• [Task goal] From the listing below, output the lines between the one with "E56L beside target R77." and the one with "Interviewer: Binder A50, in", including those two, and nothing else. Pictures are not copied.

• [Excerpted records]
....

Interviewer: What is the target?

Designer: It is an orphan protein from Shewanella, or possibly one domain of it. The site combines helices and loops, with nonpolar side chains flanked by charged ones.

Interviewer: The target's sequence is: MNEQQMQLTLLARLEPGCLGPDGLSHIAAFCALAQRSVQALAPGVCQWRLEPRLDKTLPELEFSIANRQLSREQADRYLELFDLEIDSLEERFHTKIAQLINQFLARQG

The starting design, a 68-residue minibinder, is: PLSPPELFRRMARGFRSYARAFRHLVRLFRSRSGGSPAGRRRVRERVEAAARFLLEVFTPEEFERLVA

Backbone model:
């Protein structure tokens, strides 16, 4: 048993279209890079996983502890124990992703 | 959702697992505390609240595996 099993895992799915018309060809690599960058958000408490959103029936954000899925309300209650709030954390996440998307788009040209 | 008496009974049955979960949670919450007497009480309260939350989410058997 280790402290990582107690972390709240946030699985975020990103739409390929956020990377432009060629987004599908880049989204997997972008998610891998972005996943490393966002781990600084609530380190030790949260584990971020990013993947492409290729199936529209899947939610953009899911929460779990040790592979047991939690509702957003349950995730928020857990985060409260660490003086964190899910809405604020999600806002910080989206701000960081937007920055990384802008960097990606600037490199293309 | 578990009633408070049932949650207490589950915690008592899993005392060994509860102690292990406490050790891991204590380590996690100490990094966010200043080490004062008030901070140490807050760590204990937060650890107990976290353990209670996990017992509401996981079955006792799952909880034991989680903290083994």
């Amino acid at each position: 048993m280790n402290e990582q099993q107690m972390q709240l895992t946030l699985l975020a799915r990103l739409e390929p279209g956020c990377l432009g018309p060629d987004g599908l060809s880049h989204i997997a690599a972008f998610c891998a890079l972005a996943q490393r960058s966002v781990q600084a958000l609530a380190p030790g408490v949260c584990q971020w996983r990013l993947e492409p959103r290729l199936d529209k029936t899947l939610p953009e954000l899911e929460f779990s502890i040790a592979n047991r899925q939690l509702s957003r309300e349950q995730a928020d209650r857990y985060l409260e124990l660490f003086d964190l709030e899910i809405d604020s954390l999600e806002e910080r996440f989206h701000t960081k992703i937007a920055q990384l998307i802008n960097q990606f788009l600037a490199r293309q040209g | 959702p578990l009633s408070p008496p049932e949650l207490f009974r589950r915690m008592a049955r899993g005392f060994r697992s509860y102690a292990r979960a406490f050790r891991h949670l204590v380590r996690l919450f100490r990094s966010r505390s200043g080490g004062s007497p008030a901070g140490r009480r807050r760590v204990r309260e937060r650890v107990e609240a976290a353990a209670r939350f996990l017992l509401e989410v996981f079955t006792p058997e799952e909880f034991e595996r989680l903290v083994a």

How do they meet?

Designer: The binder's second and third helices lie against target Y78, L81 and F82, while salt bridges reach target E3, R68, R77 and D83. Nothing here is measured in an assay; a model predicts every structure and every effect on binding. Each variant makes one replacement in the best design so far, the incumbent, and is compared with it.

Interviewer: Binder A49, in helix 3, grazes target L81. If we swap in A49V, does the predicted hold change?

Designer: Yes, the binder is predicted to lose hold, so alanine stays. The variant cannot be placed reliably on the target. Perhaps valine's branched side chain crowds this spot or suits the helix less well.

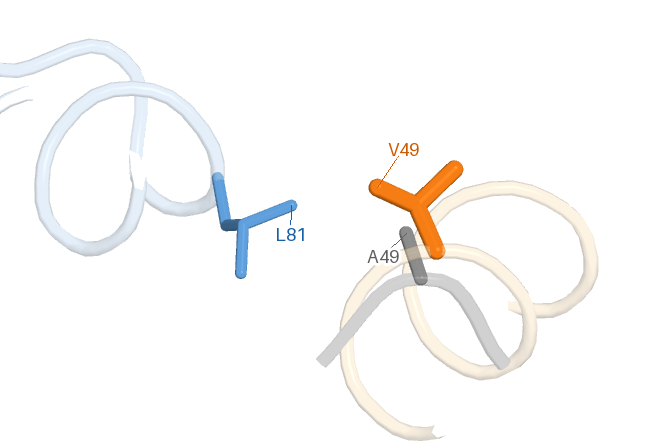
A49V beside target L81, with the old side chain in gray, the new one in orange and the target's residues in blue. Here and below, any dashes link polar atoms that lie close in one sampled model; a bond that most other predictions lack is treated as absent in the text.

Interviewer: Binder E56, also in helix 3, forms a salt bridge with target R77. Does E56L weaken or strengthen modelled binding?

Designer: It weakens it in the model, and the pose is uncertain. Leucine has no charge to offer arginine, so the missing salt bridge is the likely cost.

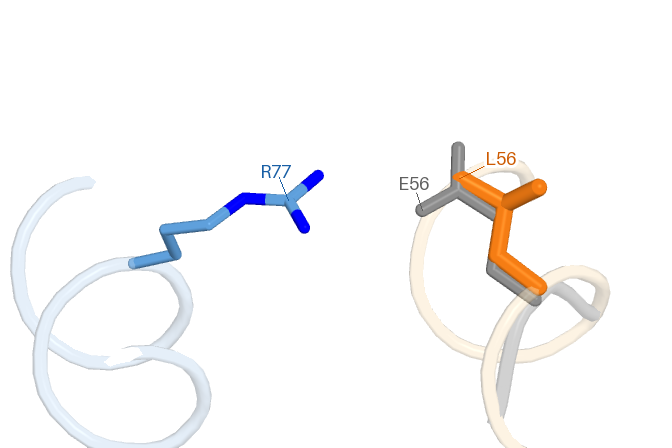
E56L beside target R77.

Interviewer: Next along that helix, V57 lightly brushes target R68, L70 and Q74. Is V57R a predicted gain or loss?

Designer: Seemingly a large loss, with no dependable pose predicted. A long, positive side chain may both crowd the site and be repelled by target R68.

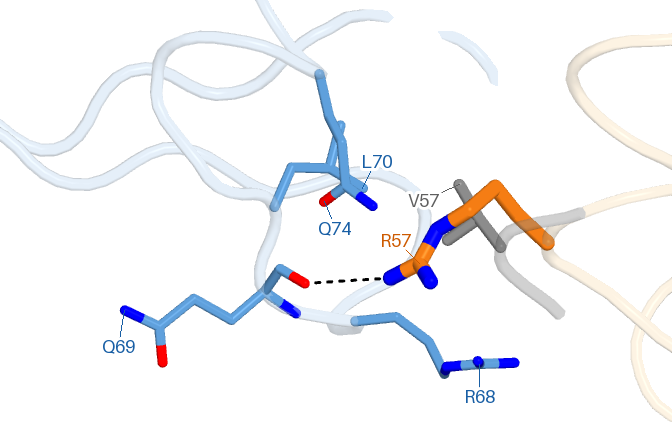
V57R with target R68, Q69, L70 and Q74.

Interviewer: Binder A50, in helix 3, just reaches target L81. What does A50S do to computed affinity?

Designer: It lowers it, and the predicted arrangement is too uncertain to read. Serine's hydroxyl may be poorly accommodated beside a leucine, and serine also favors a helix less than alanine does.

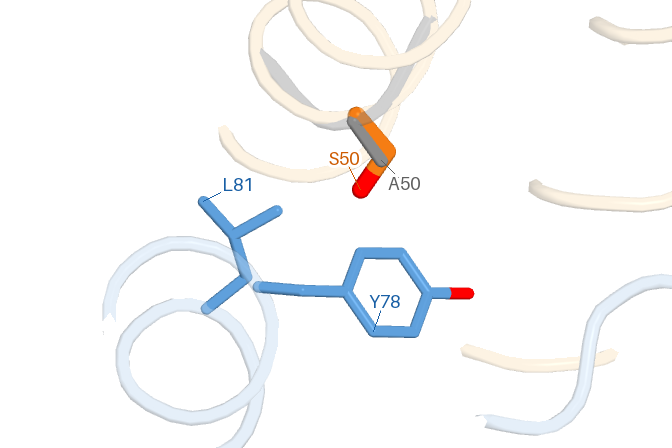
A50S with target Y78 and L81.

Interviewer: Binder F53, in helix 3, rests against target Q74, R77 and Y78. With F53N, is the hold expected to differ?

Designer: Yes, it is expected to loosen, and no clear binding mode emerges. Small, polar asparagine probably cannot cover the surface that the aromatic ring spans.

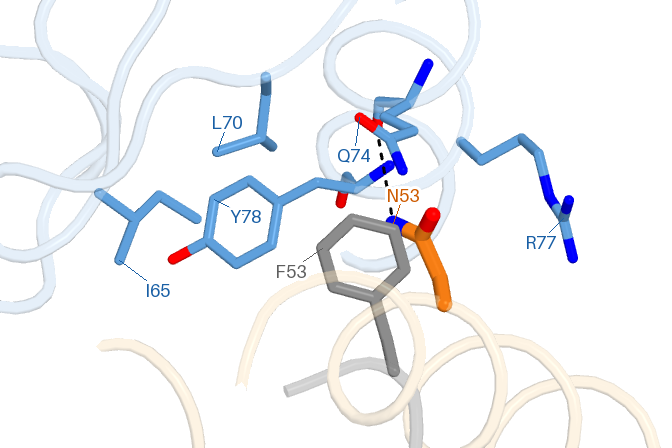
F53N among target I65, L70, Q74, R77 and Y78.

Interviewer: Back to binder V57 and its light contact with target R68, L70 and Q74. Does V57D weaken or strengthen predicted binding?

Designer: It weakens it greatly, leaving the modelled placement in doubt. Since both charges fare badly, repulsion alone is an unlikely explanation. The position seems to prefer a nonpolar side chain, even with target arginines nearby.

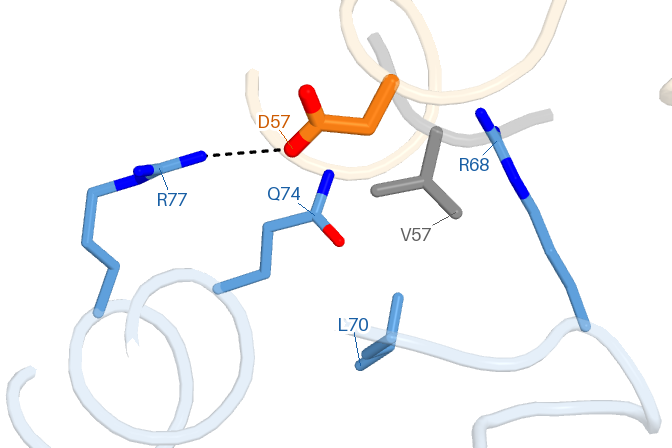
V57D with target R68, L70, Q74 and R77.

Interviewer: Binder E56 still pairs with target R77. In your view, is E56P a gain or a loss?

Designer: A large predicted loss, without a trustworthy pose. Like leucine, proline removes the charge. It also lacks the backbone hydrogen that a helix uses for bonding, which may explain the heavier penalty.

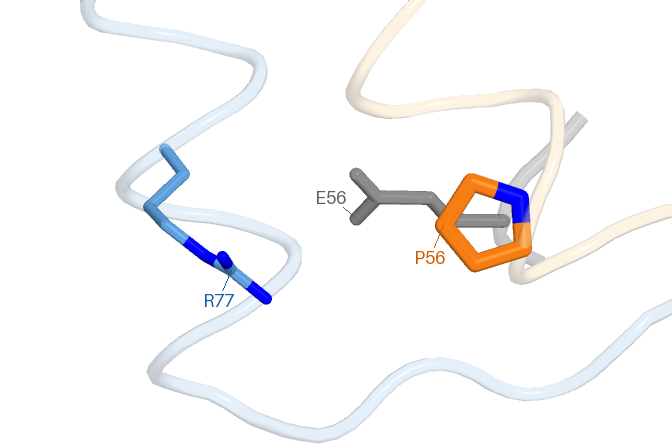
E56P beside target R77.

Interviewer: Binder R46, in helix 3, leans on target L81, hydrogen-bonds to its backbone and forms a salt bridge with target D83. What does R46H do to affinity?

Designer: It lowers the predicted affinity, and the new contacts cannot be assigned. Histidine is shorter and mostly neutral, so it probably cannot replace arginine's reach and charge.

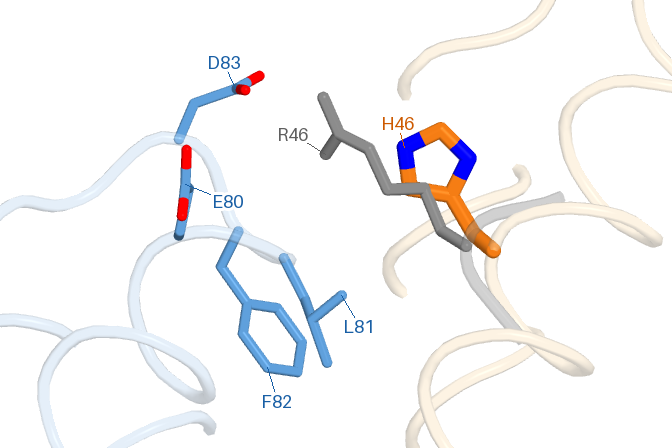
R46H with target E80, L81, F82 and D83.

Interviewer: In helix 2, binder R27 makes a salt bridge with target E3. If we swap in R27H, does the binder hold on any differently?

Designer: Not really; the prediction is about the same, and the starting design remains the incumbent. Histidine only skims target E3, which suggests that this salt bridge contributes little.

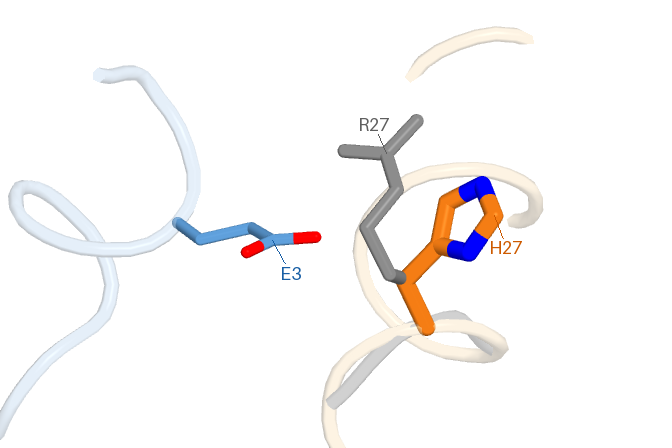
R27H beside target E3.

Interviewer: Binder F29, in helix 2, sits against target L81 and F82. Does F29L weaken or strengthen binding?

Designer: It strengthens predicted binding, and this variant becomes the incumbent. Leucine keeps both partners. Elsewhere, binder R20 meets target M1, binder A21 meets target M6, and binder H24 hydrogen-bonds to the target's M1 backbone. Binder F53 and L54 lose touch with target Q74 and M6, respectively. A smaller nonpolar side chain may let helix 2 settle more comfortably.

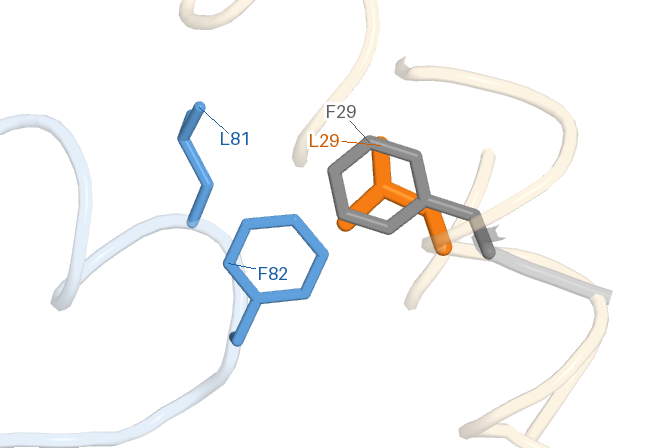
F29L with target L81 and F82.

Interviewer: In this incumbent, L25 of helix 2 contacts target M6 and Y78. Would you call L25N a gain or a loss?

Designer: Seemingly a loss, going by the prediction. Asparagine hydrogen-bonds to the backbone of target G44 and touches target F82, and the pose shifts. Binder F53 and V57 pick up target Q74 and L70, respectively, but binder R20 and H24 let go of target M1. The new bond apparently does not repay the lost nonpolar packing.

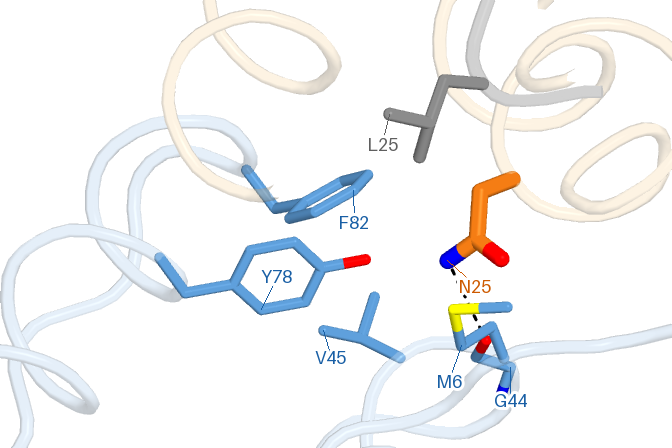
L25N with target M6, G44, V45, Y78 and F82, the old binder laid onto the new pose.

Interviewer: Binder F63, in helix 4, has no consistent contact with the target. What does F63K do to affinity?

....

• [Exercise response]
E56L beside target R77.

Interviewer: Next along that helix, V57 lightly brushes target R68, L70 and Q74. Is V57R a predicted gain or loss?

Designer: Seemingly a large loss, with no dependable pose predicted. A long, positive side chain may both crowd the site and be repelled by target R68.

V57R with target R68, Q69, L70 and Q74.

Interviewer: Binder A50, in helix 3, just reaches target L81. What does A50S do to computed affinity?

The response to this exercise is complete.